Dataset excerpts

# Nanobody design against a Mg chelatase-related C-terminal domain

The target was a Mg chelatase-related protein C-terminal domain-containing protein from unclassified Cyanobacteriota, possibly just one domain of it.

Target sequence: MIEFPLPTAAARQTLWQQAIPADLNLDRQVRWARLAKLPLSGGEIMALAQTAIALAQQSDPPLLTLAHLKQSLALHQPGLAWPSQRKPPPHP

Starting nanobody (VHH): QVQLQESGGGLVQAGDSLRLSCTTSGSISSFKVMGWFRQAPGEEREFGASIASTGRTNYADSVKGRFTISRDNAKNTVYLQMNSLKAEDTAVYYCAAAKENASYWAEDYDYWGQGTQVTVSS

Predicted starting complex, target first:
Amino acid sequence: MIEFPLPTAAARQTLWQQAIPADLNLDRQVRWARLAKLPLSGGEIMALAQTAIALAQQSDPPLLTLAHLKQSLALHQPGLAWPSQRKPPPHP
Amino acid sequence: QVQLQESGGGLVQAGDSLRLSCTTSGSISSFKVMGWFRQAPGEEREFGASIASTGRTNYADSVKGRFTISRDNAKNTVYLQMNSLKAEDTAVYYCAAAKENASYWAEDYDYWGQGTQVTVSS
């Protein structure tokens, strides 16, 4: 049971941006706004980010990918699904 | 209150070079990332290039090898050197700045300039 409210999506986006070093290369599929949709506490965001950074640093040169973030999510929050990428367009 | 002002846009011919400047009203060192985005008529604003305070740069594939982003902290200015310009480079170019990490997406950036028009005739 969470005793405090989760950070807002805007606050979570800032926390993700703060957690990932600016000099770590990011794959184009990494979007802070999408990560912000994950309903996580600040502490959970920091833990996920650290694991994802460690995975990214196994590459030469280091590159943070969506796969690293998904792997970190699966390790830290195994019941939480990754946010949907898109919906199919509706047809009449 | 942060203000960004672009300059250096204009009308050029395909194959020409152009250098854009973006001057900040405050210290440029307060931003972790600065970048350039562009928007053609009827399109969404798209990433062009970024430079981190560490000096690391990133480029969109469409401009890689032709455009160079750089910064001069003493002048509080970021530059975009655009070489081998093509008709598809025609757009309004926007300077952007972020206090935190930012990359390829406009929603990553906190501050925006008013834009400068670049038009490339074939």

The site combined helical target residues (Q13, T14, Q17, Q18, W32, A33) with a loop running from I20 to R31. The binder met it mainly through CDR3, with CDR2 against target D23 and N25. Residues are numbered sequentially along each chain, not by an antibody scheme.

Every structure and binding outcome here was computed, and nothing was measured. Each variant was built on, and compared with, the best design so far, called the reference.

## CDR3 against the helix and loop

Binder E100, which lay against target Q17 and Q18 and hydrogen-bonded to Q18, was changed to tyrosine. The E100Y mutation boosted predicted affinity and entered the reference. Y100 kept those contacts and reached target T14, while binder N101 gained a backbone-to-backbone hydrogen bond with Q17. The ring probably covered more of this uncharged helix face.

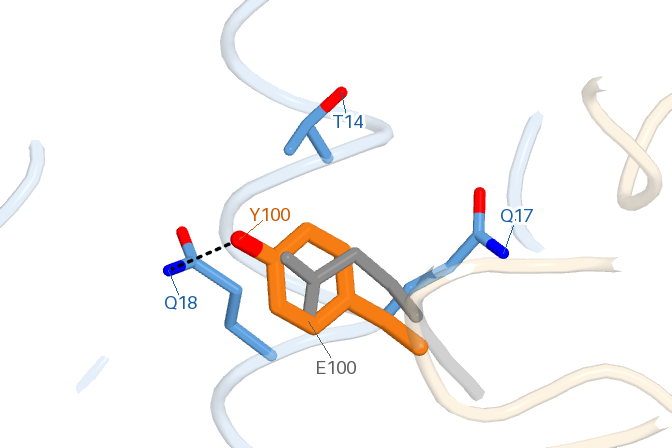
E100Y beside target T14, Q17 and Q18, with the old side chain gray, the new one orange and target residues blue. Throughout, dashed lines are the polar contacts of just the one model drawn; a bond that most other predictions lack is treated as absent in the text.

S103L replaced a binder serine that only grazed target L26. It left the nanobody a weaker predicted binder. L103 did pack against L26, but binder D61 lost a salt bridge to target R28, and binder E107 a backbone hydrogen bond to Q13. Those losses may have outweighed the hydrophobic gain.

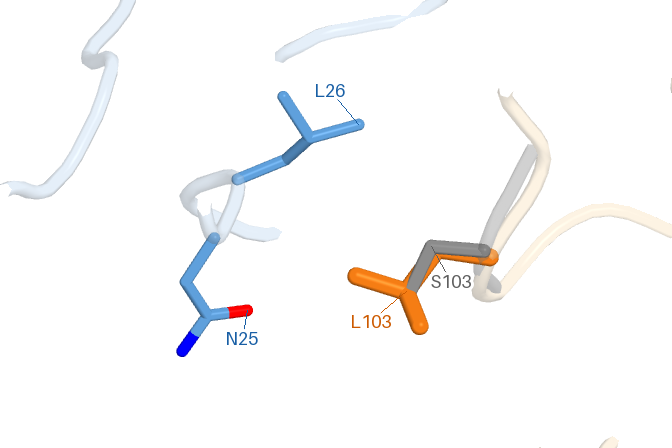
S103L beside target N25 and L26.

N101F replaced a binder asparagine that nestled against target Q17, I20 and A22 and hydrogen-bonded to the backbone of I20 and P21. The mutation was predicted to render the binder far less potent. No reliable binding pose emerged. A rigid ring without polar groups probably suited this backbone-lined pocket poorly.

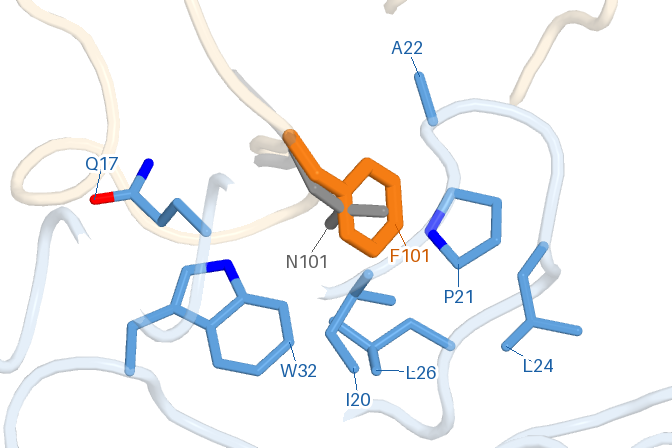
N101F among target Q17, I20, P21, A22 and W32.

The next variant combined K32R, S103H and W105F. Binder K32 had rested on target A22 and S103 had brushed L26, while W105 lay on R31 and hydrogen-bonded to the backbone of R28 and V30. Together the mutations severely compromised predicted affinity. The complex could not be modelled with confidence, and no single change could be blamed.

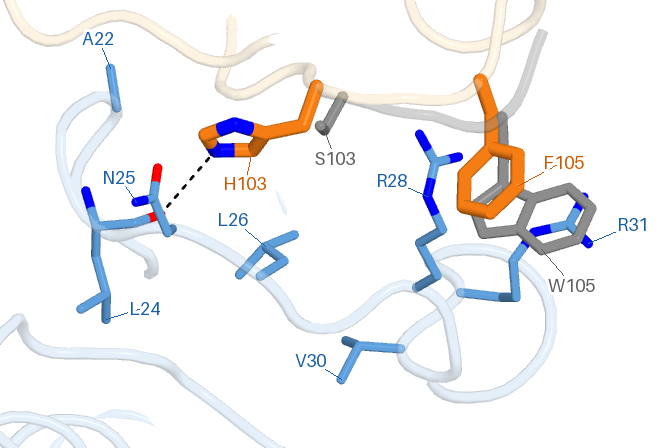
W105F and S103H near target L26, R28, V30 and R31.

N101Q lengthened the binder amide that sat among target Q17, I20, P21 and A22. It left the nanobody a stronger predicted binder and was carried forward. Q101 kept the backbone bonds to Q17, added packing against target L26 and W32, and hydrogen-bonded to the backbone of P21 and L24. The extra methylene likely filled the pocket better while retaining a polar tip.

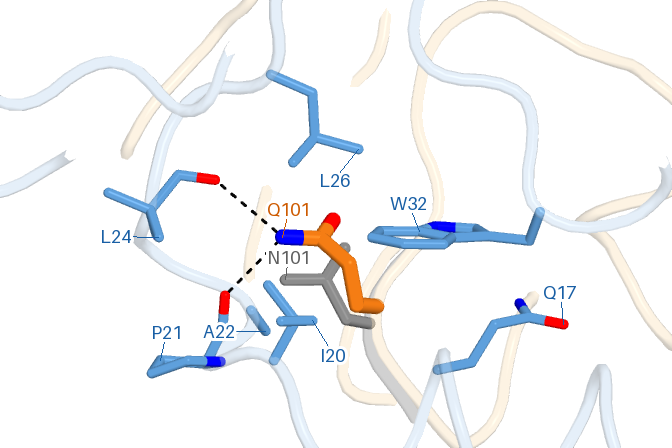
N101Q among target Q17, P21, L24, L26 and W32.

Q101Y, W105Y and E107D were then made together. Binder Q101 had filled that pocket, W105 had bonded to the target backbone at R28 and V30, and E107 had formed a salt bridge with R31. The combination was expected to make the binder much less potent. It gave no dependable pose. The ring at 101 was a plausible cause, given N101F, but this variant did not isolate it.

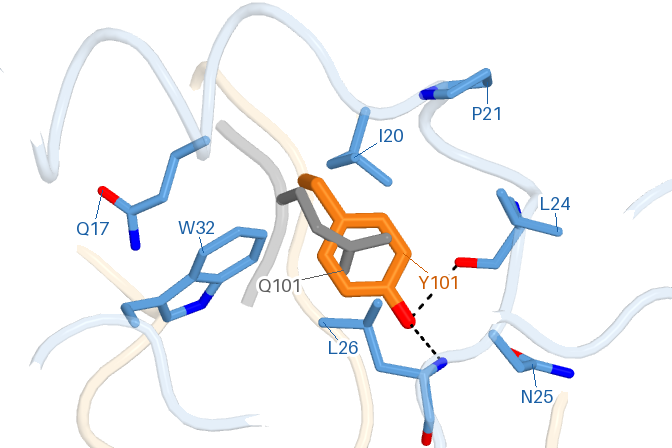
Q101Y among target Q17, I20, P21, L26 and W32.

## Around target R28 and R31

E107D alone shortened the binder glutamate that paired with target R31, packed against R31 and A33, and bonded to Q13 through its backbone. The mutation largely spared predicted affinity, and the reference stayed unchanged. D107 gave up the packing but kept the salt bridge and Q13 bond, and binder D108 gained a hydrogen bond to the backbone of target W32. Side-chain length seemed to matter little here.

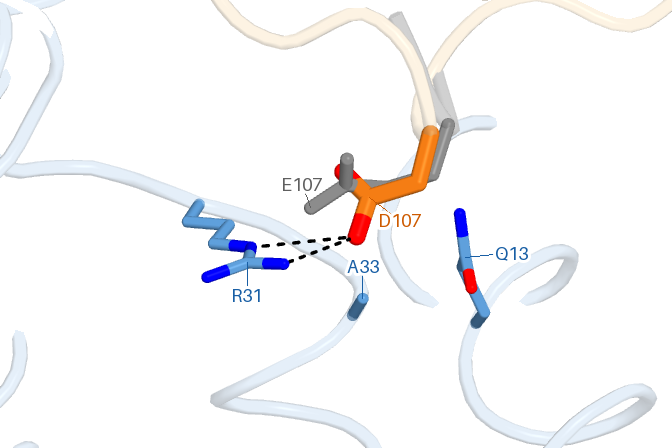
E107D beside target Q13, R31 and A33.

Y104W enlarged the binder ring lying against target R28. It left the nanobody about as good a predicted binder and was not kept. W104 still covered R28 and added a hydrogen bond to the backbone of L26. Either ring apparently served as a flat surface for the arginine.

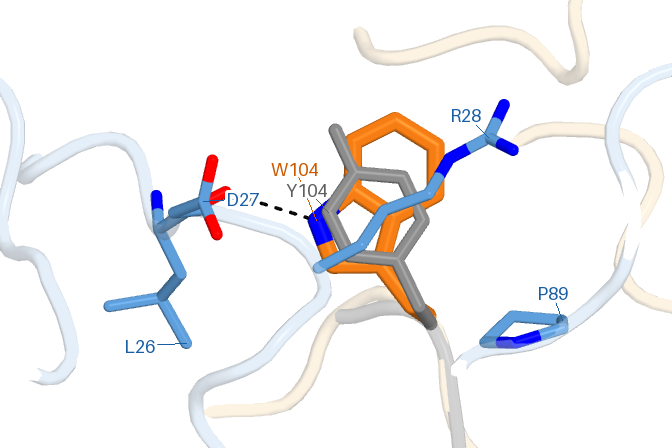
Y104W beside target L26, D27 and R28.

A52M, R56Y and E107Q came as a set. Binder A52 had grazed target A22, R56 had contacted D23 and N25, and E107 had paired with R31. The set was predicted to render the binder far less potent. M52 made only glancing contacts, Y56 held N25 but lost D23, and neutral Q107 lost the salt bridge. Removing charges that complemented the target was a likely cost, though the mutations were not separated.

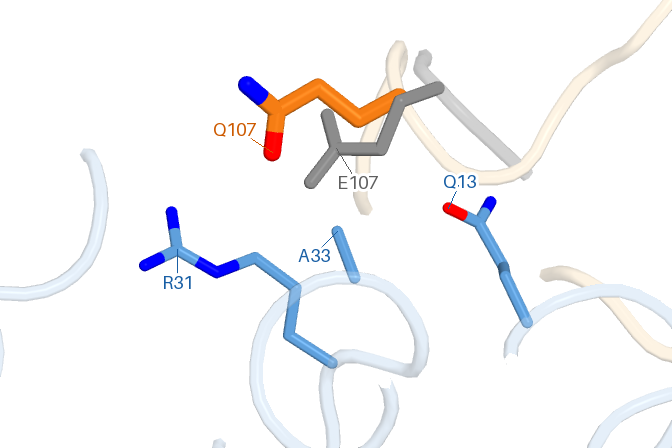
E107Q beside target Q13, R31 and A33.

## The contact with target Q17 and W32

## What the task asks
From the line holding "## CDR3 against the helix and loop" to the line holding "N101F among target", both included, retype the entries above exactly and drop the pictures.

## Answer
## CDR3 against the helix and loop

Binder E100, which lay against target Q17 and Q18 and hydrogen-bonded to Q18, was changed to tyrosine. The E100Y mutation boosted predicted affinity and entered the reference. Y100 kept those contacts and reached target T14, while binder N101 gained a backbone-to-backbone hydrogen bond with Q17. The ring probably covered more of this uncharged helix face.

E100Y beside target T14, Q17 and Q18, with the old side chain gray, the new one orange and target residues blue. Throughout, dashed lines are the polar contacts of just the one model drawn; a bond that most other predictions lack is treated as absent in the text.

S103L replaced a binder serine that only grazed target L26. It left the nanobody a weaker predicted binder. L103 did pack against L26, but binder D61 lost a salt bridge to target R28, and binder E107 a backbone hydrogen bond to Q13. Those losses may have outweighed the hydrophobic gain.

S103L beside target N25 and L26.

N101F replaced a binder asparagine that nestled against target Q17, I20 and A22 and hydrogen-bonded to the backbone of I20 and P21. The mutation was predicted to render the binder far less potent. No reliable binding pose emerged. A rigid ring without polar groups probably suited this backbone-lined pocket poorly.

N101F among target Q17, I20, P21, A22 and W32.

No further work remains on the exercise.